她问这个,姜芜倒是愣了一下,她也不知道傅珩会不会来,毕竟这宴请名单都是姜青山和管家择定的,她完全没管过这些事。
她说“我也不知道,宴会之事我并未参与,至于有没有邀请傅大人,那得看父亲了。”
姜雪兰点点头,脸颊上泛起一点微红,“那若是傅大人会来,还请姐姐帮妹妹引荐一二可好?”
姜芜一开始以为姜雪兰是对傅珩心生仰慕,这也不奇怪,毕竟傅珩在京中名声不错,官家女子仰慕者甚多,这并不奇怪,姜雪兰来打听这事,姜芜以为她也是这么想的。
可她再一看,姜雪兰虽然有些脸红,可更多的是开口求人的羞怯,提到傅珩的时候,却并没有扭捏。
这时候,墨画将茶水端了上来,姜芜顺势抿了一口“这傅大人毕竟是公门之人,你是有事需要和他说明?”
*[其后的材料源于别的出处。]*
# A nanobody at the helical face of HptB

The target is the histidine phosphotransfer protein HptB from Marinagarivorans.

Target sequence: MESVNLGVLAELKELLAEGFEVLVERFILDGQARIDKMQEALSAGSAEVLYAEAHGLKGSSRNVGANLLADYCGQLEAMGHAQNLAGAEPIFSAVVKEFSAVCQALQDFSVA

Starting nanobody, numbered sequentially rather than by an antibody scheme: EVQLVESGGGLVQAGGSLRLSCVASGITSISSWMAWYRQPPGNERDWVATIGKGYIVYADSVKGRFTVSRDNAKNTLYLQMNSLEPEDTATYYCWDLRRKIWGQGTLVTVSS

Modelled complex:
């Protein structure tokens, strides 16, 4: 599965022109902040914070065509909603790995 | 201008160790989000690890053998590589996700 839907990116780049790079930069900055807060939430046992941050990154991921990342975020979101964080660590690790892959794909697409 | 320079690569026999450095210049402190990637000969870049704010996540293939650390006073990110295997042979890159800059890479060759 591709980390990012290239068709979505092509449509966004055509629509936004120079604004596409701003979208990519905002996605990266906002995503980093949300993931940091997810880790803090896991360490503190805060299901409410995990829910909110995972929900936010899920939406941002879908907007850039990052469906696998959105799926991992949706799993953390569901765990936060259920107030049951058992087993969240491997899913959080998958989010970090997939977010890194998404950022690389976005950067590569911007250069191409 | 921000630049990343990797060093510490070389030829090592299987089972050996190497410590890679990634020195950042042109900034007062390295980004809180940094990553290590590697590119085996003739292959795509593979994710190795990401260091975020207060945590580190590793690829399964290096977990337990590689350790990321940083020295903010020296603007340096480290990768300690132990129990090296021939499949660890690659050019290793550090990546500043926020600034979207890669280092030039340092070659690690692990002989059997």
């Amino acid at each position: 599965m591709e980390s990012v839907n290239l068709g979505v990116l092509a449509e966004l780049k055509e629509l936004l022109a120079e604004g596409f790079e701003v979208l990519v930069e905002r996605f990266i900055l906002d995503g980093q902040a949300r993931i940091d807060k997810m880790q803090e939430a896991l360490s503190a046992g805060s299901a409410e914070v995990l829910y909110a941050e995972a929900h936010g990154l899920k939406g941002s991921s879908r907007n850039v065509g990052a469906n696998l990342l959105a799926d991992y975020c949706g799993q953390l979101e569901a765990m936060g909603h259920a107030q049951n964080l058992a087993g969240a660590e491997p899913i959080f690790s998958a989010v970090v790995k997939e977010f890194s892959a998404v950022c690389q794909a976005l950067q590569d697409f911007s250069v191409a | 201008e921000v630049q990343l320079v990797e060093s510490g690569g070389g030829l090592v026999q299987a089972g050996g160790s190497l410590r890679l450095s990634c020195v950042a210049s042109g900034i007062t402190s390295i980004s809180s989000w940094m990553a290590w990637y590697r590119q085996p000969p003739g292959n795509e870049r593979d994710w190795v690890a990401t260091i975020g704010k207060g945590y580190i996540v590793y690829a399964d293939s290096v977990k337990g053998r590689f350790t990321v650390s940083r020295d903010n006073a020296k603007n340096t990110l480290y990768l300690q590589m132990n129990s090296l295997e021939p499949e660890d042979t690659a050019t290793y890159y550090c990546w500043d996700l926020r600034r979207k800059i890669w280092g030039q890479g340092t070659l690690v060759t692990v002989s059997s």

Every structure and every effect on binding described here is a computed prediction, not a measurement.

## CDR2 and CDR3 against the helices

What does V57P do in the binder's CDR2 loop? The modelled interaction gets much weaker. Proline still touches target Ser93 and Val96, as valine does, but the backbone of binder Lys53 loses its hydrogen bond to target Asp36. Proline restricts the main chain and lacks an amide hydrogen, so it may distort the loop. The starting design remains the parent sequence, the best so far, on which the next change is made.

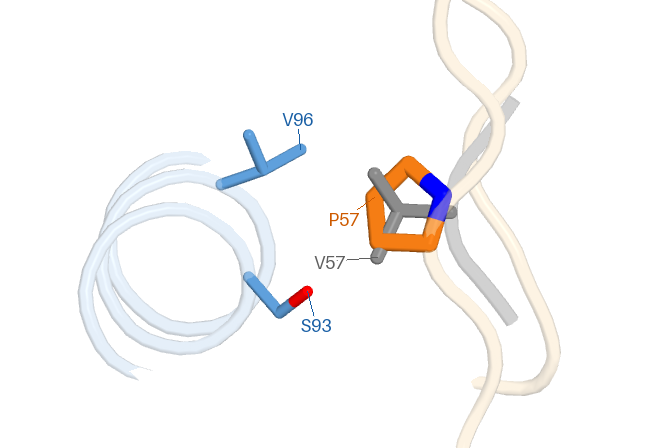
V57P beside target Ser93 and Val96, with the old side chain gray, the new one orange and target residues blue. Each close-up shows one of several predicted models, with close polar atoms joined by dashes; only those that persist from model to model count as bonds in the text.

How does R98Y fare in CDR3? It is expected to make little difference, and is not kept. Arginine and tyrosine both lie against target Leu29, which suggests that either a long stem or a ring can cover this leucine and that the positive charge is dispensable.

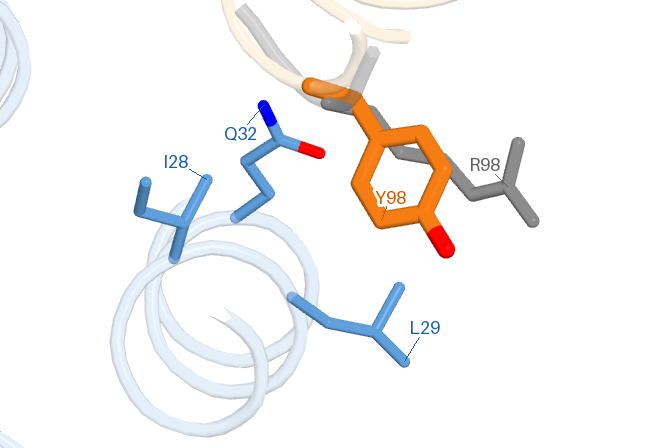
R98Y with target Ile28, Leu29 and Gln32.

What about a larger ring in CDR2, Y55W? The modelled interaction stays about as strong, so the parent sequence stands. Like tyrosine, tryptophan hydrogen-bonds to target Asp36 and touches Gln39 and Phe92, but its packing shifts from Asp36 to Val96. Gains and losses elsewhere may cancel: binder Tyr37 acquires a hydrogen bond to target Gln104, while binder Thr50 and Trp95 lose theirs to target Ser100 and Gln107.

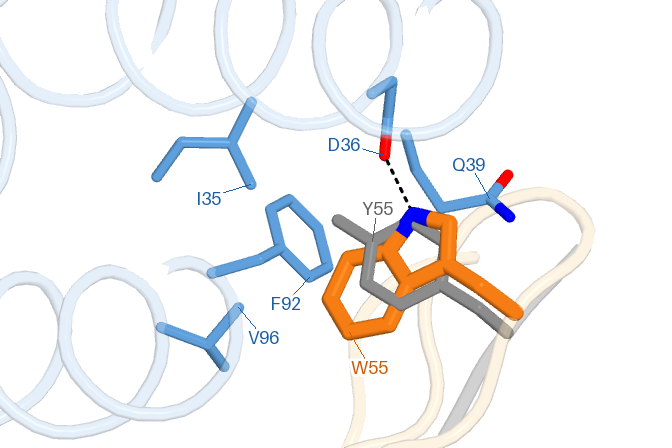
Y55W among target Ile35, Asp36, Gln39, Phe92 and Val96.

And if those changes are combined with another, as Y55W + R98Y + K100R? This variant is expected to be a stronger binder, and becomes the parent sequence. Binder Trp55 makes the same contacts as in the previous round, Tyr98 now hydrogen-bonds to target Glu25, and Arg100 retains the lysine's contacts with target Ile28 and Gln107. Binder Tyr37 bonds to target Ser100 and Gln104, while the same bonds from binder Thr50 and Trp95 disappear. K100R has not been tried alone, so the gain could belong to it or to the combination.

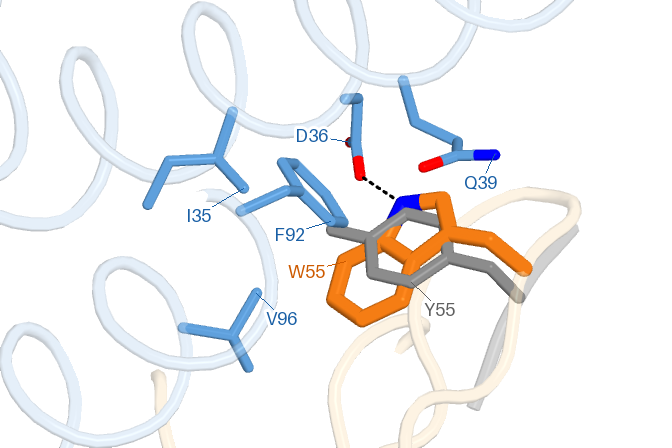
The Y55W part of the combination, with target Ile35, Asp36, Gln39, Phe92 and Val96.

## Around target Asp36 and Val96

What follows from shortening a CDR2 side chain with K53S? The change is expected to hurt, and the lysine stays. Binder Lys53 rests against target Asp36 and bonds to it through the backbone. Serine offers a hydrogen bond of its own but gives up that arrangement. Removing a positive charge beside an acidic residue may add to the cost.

姜雪兰吞了吞唾沫,瞧着眼神十分忐忑,“我不知道这事能不能说,但对方是我闺中好友,我……不能不说,大姐姐,前日在府门口的事是我不对,但也是因为我太缺钱了。”
姜芜蹙眉“缺钱?管家总不至于短了你的月例。”
姜雪兰忙摆了摆手道“事情是这样的,我曾在庄子上的时候,救了一个姑娘,后来我们二人便以书信来往,直到我前两日收到信,说她被大理寺抓了起来……说她盗窃,可我了解她,她虽然身无长物,但绝对做不出这样的事的,可那信本就寄到了庄子上,我恰好回京,辗转了几天才到我手里,现在还不知道她怎么样了。”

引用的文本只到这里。